What is needed » In the entries below, begin at the line with "Should A22G/A33T/W37F/G42L be" and stop after the line with "## L26A/L51F"; output those lines exactly and omit the pictures.

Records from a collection
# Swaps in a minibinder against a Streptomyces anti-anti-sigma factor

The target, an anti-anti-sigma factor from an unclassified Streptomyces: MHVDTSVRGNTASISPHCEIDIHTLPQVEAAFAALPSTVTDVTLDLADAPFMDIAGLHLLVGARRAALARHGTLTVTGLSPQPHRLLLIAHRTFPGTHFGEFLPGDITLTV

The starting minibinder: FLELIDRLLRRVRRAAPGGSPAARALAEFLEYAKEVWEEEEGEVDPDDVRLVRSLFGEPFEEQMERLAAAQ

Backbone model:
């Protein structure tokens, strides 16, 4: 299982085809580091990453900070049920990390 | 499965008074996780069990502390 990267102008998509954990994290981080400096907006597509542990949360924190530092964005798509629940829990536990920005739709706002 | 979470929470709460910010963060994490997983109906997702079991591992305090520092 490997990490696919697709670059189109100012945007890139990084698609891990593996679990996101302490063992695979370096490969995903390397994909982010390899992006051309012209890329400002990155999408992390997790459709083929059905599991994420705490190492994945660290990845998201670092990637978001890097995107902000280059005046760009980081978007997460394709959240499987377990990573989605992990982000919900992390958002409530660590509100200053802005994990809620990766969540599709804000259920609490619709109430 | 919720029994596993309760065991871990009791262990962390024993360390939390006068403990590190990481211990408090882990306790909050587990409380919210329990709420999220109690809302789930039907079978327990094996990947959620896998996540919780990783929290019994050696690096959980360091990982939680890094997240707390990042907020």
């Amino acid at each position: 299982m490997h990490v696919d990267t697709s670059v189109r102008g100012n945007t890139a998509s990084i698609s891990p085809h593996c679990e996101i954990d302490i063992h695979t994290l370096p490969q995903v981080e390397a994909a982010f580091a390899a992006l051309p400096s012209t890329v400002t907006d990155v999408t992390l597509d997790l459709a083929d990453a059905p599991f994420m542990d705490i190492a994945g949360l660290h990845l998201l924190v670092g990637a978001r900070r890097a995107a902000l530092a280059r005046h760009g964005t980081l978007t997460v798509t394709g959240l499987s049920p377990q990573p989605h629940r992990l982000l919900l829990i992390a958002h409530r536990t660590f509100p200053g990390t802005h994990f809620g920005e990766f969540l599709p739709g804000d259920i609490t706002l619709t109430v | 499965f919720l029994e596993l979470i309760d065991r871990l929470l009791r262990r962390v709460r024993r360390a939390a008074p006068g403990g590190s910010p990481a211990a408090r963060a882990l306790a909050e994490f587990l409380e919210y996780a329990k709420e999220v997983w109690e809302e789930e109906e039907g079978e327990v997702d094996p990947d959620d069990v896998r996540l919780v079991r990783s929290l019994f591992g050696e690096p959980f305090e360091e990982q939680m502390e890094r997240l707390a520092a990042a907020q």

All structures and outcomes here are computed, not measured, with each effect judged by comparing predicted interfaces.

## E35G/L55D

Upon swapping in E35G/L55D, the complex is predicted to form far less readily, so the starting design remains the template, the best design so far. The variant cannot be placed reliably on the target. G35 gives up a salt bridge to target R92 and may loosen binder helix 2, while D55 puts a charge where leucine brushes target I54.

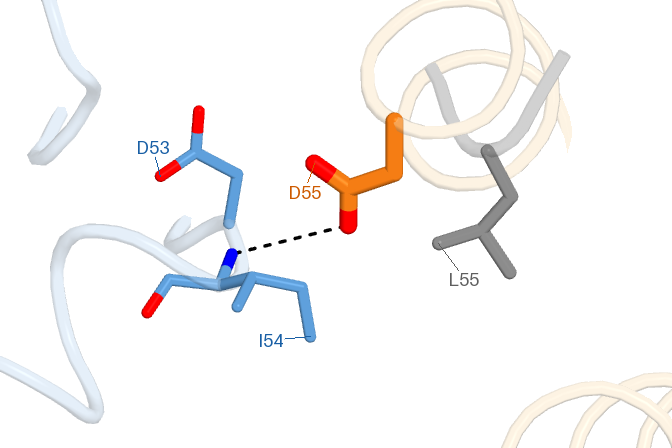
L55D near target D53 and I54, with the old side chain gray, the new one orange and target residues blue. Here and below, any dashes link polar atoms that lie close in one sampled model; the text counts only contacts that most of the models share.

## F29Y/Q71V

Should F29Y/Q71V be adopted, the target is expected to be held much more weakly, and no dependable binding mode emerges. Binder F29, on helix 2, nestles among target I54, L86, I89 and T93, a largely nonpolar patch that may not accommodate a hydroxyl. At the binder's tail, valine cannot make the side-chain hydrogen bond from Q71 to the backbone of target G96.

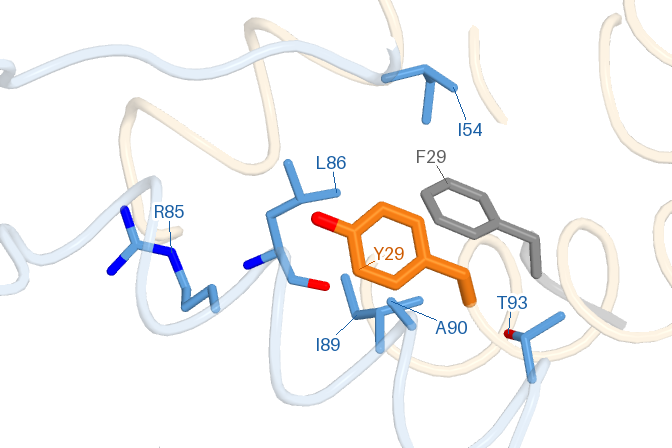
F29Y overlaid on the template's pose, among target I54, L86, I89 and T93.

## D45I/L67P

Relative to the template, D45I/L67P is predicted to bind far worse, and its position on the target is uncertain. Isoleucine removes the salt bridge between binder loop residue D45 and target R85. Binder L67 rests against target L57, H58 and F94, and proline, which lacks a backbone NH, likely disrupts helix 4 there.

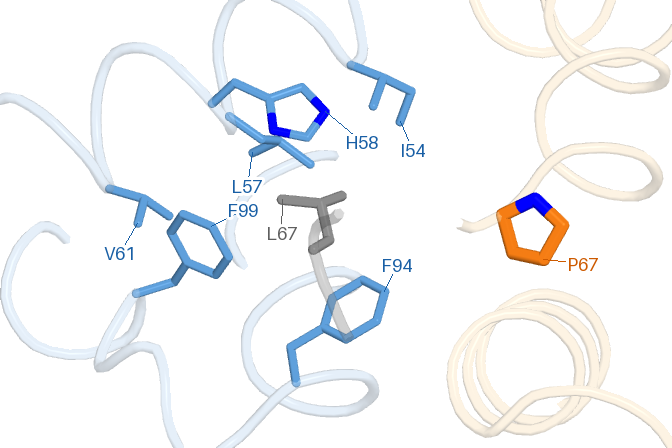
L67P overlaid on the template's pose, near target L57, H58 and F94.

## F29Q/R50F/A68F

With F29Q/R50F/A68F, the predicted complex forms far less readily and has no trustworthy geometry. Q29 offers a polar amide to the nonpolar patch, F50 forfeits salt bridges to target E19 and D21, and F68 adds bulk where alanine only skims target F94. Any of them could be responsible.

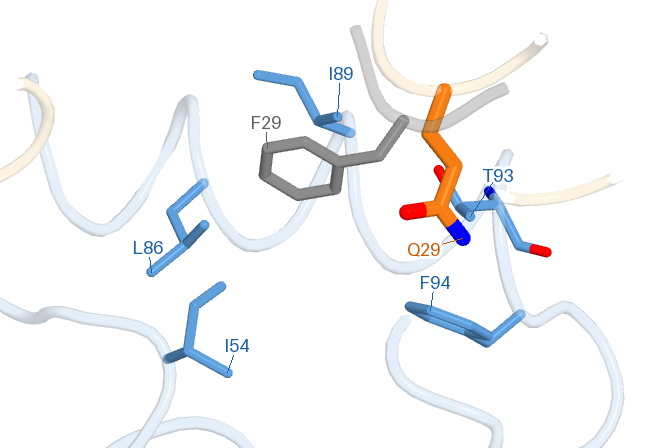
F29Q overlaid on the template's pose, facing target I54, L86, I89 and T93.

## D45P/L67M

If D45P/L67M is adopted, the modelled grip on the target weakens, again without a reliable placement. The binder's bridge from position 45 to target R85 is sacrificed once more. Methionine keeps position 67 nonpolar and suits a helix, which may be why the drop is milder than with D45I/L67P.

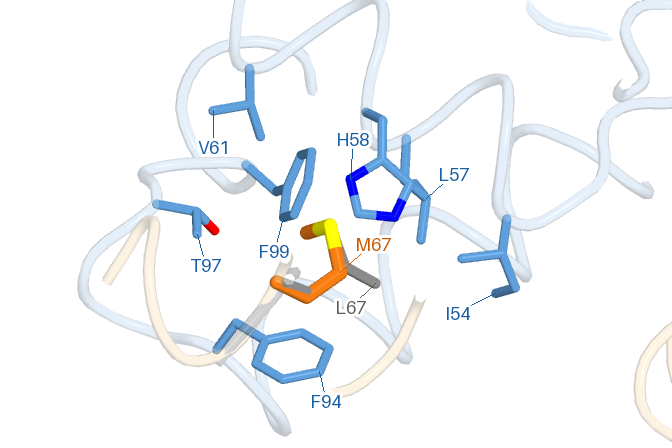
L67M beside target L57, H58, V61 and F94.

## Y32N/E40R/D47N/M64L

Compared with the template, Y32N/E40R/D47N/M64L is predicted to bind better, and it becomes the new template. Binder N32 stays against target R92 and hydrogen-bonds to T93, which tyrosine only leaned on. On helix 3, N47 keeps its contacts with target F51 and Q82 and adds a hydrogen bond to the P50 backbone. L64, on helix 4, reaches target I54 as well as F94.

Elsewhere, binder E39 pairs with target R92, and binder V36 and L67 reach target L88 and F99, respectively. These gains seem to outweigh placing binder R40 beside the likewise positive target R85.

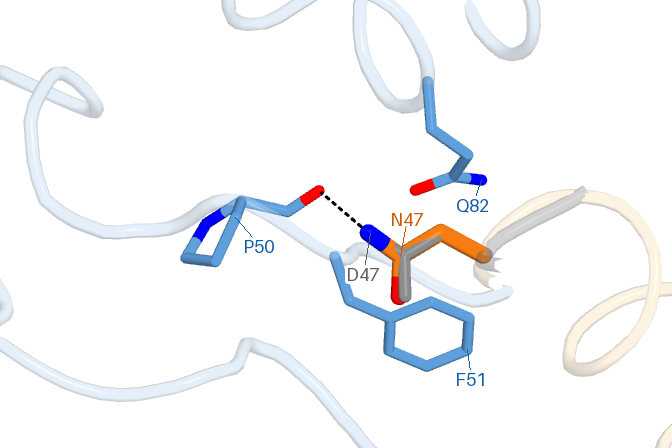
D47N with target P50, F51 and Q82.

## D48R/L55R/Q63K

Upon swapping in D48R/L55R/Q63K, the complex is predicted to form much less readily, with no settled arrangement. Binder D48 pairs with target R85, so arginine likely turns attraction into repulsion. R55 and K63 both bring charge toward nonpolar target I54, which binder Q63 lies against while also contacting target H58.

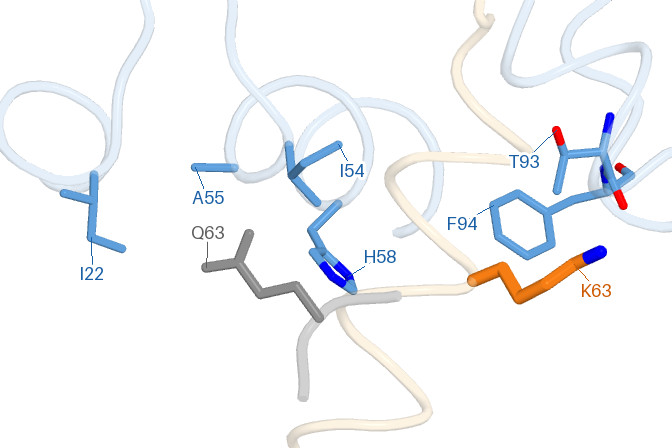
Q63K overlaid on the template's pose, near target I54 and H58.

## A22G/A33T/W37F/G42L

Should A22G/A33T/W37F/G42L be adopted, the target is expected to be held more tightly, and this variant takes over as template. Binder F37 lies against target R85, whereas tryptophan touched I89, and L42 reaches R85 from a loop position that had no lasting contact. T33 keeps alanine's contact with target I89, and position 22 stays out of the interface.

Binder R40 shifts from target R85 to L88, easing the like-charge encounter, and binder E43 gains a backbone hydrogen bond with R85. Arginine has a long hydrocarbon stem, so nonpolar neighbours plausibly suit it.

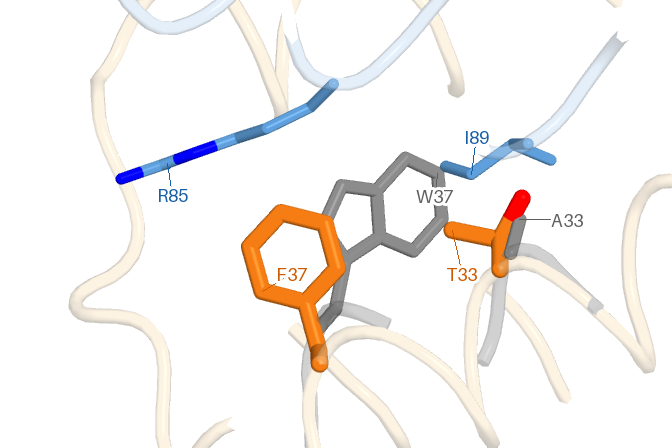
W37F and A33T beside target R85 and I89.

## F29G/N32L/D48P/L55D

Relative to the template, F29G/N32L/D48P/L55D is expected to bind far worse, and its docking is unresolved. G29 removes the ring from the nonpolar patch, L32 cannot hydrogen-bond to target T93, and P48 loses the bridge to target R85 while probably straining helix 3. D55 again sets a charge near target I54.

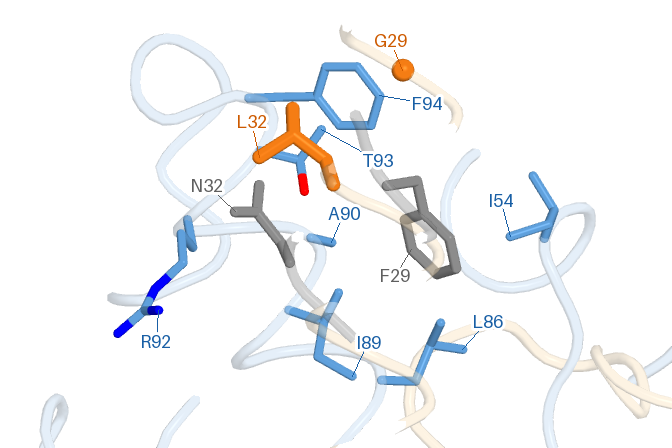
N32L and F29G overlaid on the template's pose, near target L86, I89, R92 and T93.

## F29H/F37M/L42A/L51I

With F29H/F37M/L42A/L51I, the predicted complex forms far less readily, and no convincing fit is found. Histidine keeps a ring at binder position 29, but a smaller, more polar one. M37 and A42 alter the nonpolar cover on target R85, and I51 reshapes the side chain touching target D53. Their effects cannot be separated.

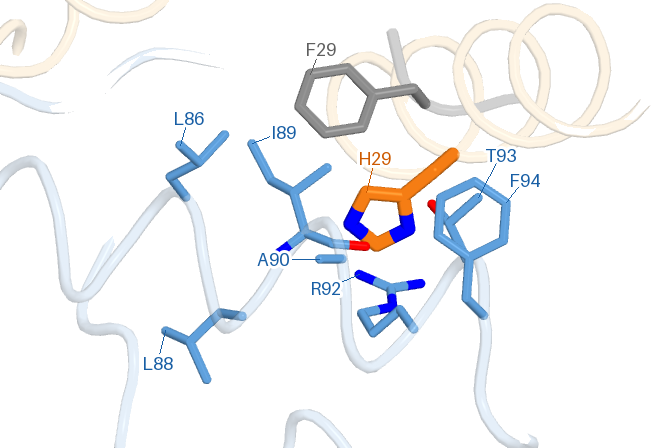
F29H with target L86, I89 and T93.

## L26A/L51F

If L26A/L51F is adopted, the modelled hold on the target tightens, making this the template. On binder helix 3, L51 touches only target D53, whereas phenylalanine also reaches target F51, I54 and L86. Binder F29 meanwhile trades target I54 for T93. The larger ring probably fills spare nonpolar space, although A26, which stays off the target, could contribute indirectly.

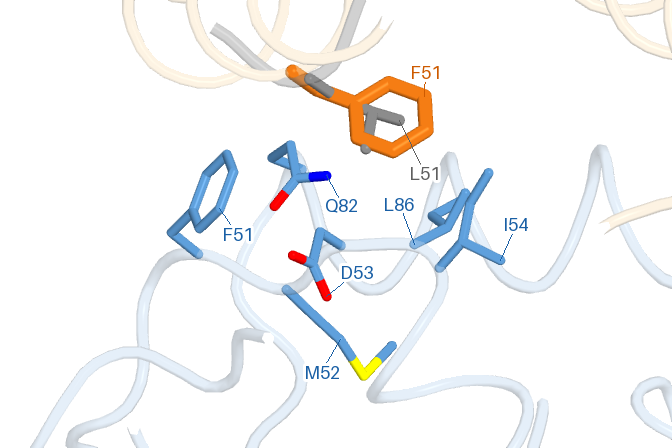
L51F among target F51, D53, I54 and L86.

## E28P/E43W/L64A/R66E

Solution »
Should A22G/A33T/W37F/G42L be adopted, the target is expected to be held more tightly, and this variant takes over as template. Binder F37 lies against target R85, whereas tryptophan touched I89, and L42 reaches R85 from a loop position that had no lasting contact. T33 keeps alanine's contact with target I89, and position 22 stays out of the interface.

Binder R40 shifts from target R85 to L88, easing the like-charge encounter, and binder E43 gains a backbone hydrogen bond with R85. Arginine has a long hydrocarbon stem, so nonpolar neighbours plausibly suit it.

W37F and A33T beside target R85 and I89.

## F29G/N32L/D48P/L55D

Relative to the template, F29G/N32L/D48P/L55D is expected to bind far worse, and its docking is unresolved. G29 removes the ring from the nonpolar patch, L32 cannot hydrogen-bond to target T93, and P48 loses the bridge to target R85 while probably straining helix 3. D55 again sets a charge near target I54.

N32L and F29G overlaid on the template's pose, near target L86, I89, R92 and T93.

## F29H/F37M/L42A/L51I

With F29H/F37M/L42A/L51I, the predicted complex forms far less readily, and no convincing fit is found. Histidine keeps a ring at binder position 29, but a smaller, more polar one. M37 and A42 alter the nonpolar cover on target R85, and I51 reshapes the side chain touching target D53. Their effects cannot be separated.

F29H with target L86, I89 and T93.

## L26A/L51F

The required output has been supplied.